I drew myself up, unconscious of having said or done anything which could possibly offend her, and feeling boyishly hurt at her change of manner.
“Good evening, Lady Silchester,” I answered, with all the dignity I could command. Then I turned away and left the Castle.
I walked down the broad avenue slowly, casting many glances behind me at the vast, gloomy pile, around which the late evening mists were rising from the damp ground. Many lights were twinkling from the upper windows and from the east wing, where the servants’ quarters were situated, but the lower part of the building lay in a deep obscurity, unilluminated, save by one faint light from Mr. Ravenor’s study. There seemed something unnatural, almost ghostly, about the place, which chilled while it fascinated me.

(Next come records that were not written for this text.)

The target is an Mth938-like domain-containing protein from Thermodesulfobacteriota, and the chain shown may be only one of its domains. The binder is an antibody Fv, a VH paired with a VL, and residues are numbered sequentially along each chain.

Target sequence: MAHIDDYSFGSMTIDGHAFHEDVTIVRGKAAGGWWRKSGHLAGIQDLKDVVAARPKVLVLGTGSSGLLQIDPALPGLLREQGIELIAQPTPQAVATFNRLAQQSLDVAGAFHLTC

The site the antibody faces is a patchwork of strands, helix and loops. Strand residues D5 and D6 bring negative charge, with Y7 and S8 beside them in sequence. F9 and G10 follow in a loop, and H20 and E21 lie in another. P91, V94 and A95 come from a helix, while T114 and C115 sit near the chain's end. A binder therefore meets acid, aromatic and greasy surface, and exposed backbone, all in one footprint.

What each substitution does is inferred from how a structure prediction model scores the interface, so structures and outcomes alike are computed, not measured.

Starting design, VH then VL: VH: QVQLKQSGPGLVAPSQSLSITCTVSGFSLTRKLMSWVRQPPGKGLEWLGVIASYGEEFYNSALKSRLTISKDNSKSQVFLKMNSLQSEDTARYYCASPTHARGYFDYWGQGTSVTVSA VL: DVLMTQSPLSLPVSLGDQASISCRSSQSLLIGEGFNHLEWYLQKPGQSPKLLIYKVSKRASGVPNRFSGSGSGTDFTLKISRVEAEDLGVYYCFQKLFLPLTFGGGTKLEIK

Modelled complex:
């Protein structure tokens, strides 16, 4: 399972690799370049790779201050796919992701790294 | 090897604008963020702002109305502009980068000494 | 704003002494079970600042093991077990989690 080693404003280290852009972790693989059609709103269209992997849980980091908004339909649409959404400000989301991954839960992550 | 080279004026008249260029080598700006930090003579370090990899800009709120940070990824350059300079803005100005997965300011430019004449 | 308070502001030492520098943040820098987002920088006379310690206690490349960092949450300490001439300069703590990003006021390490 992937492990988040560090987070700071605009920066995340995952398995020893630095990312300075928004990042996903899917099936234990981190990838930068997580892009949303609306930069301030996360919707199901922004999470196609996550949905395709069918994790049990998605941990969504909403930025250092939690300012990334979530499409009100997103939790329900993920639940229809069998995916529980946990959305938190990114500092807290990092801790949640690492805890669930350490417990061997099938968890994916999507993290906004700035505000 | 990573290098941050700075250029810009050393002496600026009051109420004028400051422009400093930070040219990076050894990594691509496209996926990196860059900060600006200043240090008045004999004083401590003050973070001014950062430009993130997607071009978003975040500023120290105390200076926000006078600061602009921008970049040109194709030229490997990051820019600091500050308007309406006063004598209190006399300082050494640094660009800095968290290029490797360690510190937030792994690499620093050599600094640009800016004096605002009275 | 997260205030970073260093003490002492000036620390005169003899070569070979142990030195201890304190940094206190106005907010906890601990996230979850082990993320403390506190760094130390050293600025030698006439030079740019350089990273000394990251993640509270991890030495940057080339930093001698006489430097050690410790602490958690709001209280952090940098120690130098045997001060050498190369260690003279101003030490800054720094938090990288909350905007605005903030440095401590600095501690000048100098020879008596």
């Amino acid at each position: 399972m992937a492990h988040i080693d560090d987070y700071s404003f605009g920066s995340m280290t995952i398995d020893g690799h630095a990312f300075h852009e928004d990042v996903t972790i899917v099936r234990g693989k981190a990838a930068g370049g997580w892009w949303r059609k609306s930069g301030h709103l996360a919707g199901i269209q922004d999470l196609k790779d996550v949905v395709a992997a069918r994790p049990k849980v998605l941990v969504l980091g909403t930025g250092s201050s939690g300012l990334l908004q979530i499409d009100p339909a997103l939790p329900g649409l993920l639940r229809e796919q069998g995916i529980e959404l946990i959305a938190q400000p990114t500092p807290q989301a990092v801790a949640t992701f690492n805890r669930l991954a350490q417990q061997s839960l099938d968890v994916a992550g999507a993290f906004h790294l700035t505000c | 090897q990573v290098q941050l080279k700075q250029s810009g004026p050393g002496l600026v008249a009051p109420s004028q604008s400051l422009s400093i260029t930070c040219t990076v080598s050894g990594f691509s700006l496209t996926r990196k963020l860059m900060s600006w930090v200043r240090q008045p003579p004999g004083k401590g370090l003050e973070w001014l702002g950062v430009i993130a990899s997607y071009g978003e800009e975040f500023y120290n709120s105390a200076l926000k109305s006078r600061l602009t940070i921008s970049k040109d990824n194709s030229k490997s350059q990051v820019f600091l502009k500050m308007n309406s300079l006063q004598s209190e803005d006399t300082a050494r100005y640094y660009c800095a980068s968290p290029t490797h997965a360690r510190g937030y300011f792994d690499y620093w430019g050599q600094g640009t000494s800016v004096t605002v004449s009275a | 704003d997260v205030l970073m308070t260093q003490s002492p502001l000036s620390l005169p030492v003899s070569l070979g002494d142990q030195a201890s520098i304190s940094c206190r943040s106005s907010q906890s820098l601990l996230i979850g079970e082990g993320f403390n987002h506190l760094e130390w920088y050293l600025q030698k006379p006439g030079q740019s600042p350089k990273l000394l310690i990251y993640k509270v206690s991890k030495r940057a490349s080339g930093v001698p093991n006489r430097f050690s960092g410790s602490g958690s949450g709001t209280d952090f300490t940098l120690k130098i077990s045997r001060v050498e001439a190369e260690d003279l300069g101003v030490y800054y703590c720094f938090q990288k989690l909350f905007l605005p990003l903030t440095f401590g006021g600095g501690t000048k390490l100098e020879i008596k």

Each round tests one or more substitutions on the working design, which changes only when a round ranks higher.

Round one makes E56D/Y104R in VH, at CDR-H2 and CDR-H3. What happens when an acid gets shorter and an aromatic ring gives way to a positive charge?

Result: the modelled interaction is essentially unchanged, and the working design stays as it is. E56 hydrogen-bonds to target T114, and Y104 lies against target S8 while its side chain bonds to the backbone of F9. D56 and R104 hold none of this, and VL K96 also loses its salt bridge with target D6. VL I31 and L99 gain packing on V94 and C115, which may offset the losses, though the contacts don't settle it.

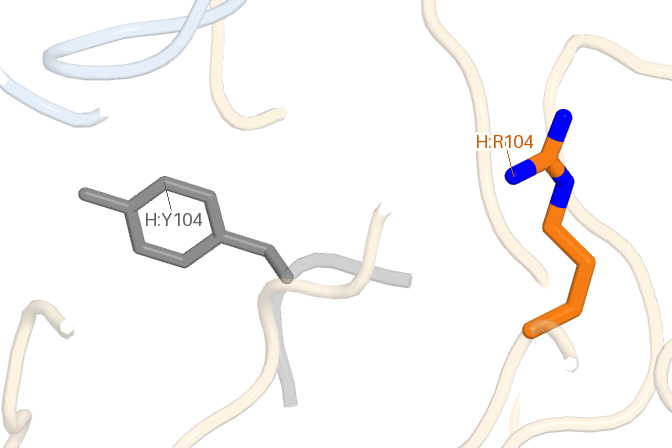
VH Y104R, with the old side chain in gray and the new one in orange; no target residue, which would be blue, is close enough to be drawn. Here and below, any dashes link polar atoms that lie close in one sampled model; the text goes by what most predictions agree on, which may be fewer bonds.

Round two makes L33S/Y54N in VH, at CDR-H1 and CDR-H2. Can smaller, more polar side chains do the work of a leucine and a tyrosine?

What was that? I stood suddenly still in the middle of the drive and listened. A faint, muffled cry, which seemed to me at first to be a human cry, had broken the deep evening stillness. I held my breath and remained quite motionless, with strained hearing. There was no repetition of it, no other sound. I was puzzled; more than half inclined to be alarmed. It might have been the crying of a hare, or the squealing of a rabbit caught by a stoat. But my first impression had been a strong one, improbable though it seemed. Poachers, however daring, would scarcely be likely to invade the closely-guarded inner grounds, where the preserves were fewer and the risk of capture far greater than outside the park. Besides, there had been no discharge of firearms, no commotion, no loud cries; only that one muffled, despairing moan. What could it mean?
A steep ascent lay before me. After a moment’s hesitation I hurried forward and did not pause until I reached the summit and had clear view around through the hazy twilight.